After being upset with Java (will not list the reasons here, but as a long time Java developer I have my own opinion), I decided to rewrite the engine again, this time into C and hunt performance. I was able to achieve 35.000.000 of legal moves per a second with my perft(3x faster than almost (90%) the same solution in Java) (still the same notebook), but comparing those results to stockfish chess engine, I was not happy. Stockfish perft runs around 120.000.000 positions per seconds, but that's only because it generates legal moves (vs my pseudo-legal generator) and does not make the move for the last generated ply (no need to make-unmake). Forcing stockfish to generate even the leaves moves, my performance was better, as stockfish was generating around 25.000.000 legal positions /s.
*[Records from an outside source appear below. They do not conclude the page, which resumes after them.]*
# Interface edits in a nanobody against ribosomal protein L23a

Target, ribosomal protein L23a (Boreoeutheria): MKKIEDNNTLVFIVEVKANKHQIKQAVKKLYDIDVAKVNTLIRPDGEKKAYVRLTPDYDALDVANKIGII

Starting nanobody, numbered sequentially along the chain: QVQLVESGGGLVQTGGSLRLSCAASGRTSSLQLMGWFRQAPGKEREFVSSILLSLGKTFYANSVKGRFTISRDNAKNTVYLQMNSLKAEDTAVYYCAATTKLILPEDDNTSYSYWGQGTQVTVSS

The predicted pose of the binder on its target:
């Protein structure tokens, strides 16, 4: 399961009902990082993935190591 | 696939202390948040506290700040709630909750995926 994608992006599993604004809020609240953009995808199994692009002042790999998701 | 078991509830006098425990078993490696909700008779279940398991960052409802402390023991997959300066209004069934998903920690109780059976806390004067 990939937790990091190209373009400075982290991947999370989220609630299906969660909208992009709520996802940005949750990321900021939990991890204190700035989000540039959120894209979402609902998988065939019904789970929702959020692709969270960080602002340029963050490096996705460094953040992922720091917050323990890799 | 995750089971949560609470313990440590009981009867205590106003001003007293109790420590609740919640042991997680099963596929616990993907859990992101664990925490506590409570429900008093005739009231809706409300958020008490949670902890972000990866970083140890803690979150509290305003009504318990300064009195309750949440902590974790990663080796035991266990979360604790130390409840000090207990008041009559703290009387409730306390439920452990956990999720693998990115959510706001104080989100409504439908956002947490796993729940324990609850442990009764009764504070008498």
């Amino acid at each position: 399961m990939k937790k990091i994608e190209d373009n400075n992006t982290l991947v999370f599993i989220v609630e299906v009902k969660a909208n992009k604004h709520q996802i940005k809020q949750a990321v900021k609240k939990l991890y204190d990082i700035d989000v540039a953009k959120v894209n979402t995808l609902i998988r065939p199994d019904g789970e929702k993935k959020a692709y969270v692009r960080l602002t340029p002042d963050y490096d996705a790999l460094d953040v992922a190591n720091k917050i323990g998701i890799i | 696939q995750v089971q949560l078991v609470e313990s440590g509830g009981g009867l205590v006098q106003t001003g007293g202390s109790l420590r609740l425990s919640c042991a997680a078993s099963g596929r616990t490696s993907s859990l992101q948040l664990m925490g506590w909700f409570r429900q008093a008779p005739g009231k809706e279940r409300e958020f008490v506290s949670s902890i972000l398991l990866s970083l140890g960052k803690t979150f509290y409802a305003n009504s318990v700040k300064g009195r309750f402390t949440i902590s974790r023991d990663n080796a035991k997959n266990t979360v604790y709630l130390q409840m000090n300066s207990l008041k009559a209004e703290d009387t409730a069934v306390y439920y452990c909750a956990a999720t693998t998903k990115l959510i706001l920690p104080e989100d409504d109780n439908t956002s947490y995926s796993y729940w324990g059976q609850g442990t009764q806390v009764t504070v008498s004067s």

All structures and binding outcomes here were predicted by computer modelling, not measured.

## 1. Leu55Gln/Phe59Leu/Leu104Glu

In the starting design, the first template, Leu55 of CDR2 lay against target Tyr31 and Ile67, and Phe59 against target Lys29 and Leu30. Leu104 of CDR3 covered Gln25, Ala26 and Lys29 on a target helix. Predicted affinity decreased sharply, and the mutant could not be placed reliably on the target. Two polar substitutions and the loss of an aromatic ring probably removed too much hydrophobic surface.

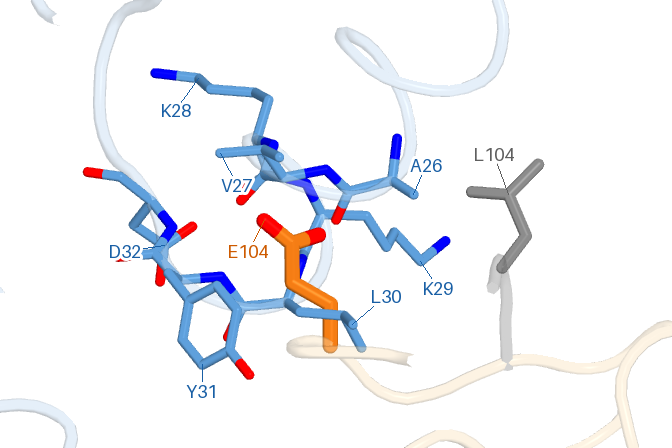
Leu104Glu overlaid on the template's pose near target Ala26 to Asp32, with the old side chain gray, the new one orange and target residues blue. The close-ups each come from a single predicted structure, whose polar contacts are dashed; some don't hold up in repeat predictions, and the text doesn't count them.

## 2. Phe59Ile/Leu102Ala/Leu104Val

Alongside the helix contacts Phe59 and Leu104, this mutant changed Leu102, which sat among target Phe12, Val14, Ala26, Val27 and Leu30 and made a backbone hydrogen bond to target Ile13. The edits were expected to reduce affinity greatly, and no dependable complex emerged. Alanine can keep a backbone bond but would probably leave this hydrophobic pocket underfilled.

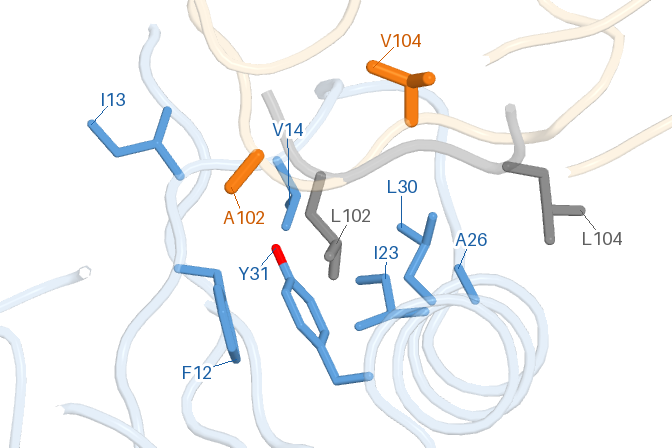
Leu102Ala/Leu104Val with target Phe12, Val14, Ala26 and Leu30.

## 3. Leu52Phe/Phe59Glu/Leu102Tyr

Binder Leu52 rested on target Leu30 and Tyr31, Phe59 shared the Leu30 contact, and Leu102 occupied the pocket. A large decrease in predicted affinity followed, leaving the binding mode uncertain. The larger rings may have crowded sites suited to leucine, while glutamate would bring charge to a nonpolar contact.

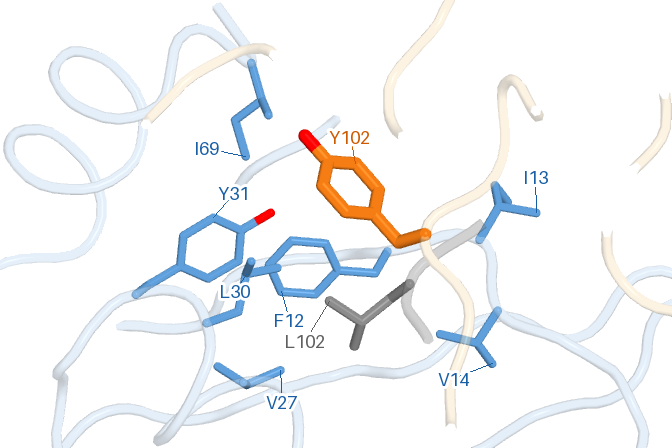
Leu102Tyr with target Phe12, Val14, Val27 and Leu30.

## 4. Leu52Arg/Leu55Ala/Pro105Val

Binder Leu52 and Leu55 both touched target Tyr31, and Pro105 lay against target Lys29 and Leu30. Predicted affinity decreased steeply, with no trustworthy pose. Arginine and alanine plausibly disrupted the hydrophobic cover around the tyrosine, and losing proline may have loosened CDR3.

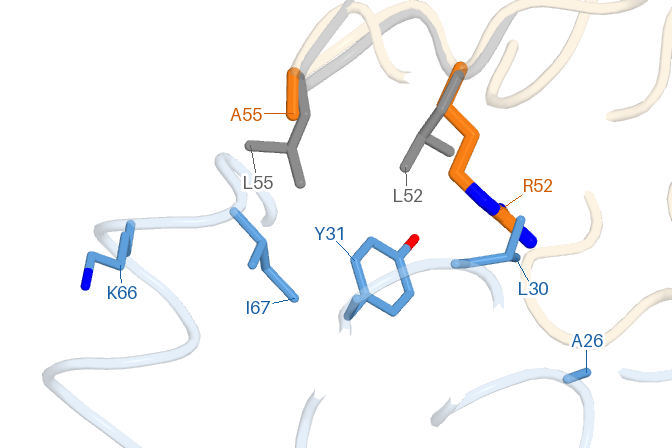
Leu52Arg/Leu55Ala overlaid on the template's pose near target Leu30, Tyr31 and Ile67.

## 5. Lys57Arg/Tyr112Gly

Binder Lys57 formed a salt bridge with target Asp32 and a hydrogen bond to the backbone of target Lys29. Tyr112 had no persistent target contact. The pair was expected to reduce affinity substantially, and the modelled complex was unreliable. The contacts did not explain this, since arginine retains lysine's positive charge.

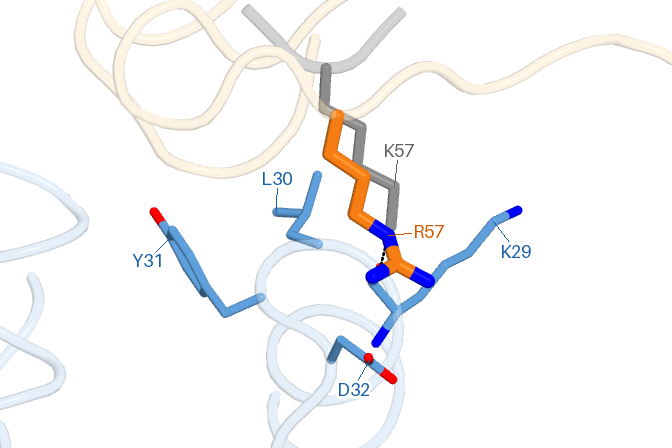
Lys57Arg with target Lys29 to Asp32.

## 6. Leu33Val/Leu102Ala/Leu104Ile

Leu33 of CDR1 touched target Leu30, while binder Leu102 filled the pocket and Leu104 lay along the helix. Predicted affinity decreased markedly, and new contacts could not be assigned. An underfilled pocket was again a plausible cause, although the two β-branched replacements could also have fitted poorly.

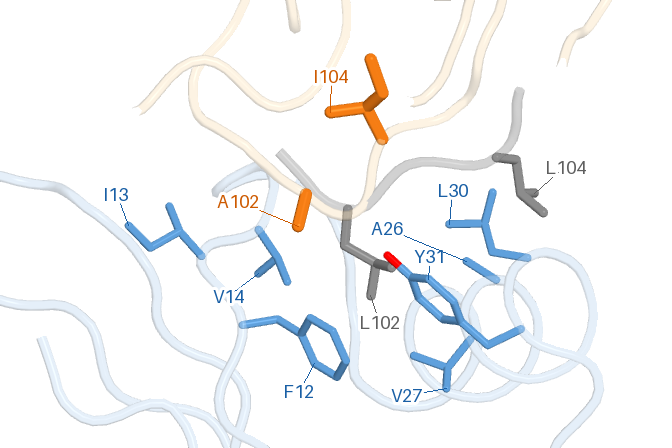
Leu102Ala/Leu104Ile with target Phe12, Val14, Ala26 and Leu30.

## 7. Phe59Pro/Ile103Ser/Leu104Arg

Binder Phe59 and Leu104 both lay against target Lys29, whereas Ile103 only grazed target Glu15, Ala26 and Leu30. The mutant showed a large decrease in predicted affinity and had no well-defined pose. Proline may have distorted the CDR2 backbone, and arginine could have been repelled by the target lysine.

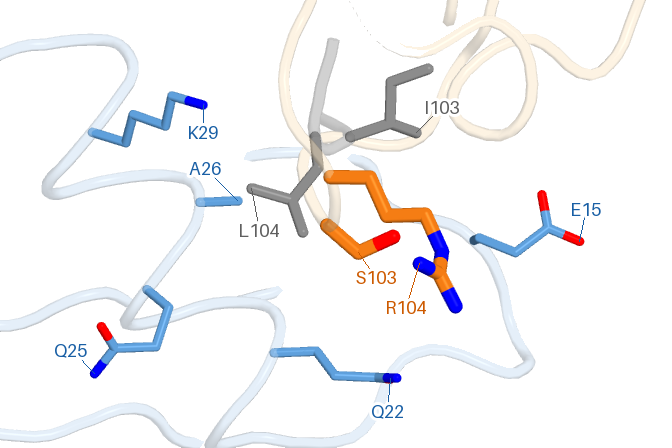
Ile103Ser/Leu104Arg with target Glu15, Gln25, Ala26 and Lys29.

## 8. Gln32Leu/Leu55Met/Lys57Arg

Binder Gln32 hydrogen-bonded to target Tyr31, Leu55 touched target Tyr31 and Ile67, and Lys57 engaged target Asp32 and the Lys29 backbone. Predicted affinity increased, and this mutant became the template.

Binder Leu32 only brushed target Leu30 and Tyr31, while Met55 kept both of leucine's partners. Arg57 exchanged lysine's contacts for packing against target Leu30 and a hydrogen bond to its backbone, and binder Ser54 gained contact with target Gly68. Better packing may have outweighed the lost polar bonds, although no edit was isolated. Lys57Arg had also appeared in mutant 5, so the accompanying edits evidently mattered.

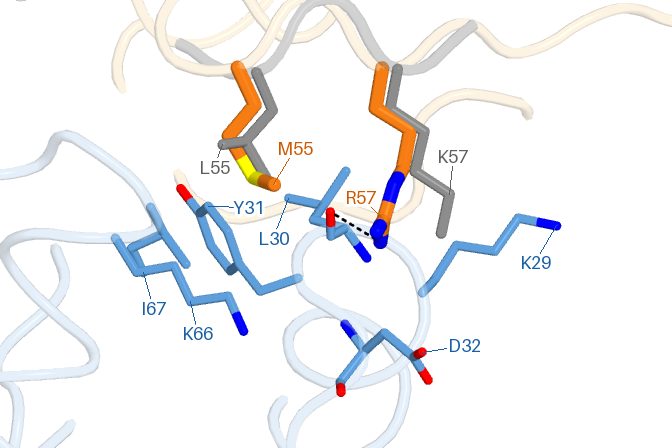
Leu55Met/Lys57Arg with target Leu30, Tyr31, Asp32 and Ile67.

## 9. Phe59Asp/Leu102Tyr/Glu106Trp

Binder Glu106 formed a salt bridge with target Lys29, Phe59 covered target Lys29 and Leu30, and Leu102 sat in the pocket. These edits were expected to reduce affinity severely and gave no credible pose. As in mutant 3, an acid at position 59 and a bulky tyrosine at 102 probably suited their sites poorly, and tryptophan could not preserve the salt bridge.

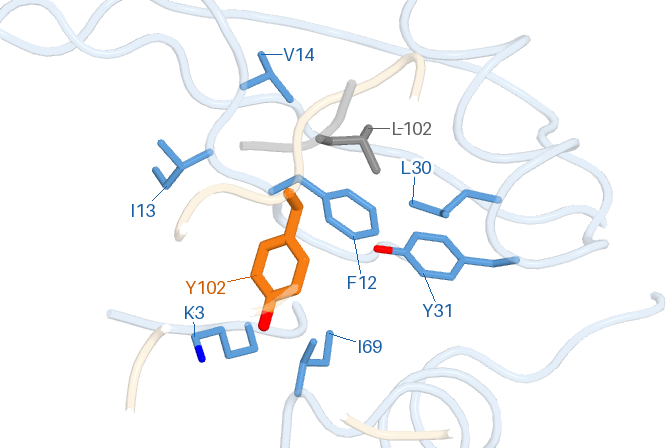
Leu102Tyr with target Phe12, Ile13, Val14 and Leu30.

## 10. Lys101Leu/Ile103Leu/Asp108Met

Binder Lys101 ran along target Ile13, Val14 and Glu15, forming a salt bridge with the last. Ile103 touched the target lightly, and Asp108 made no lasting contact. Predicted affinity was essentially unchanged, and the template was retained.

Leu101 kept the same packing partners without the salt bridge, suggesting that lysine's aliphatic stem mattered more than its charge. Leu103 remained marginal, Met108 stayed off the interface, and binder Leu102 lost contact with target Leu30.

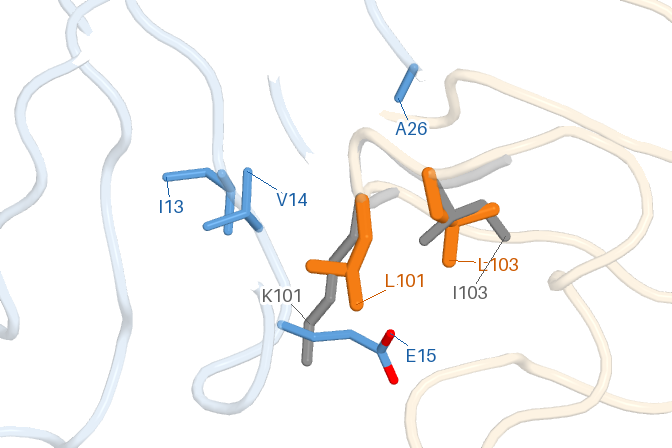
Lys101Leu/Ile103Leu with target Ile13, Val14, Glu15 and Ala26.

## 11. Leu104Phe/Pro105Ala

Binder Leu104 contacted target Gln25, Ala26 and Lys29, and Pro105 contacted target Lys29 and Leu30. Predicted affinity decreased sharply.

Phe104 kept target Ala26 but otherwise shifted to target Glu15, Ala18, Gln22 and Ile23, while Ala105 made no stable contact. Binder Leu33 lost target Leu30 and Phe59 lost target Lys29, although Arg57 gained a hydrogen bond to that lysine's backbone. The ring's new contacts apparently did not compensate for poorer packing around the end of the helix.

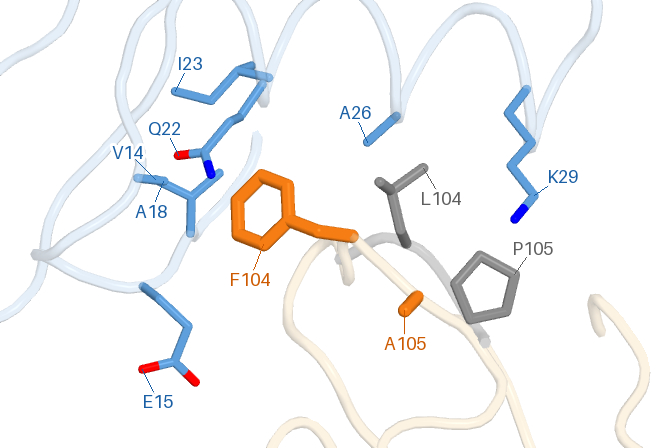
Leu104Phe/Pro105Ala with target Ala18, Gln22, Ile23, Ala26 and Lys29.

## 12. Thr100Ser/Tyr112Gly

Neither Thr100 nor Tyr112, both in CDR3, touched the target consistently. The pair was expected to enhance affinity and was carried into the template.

Adding OpenMP Multithreading and perft caching boosted my perft results to the sky ... see peft results

  • Generator in a nutshell:
    • C language, C99 standard, CMake
    • magic bitboards
    • zobrist keys
    • tested on x64 and x86 Linux and Windows platforms, compiled by GCC and ICC
    • OpenMP multi threading
    • CppUTest unit testing suite
    • valid perft with multithreading and position cache
    • no unmake-move, using board-copy for perft
    • posible future paths: chess gui or chess engine

Would like to give a credit to following sources which were my (technical or motivation) inspiration:

  • Mediocre Chess blog
  • Chess programming wiki
  • Stockfish
  • Phalanx

note on unmake move: I have implemented unmake move, but that code is not very clear and it still required additional arrays where non-recoverable info would be stored. Then I deleted unmake move and replaced it simply with currentBoard=* boardBackup; board backuping. Code is cleaner, performance the same in my case.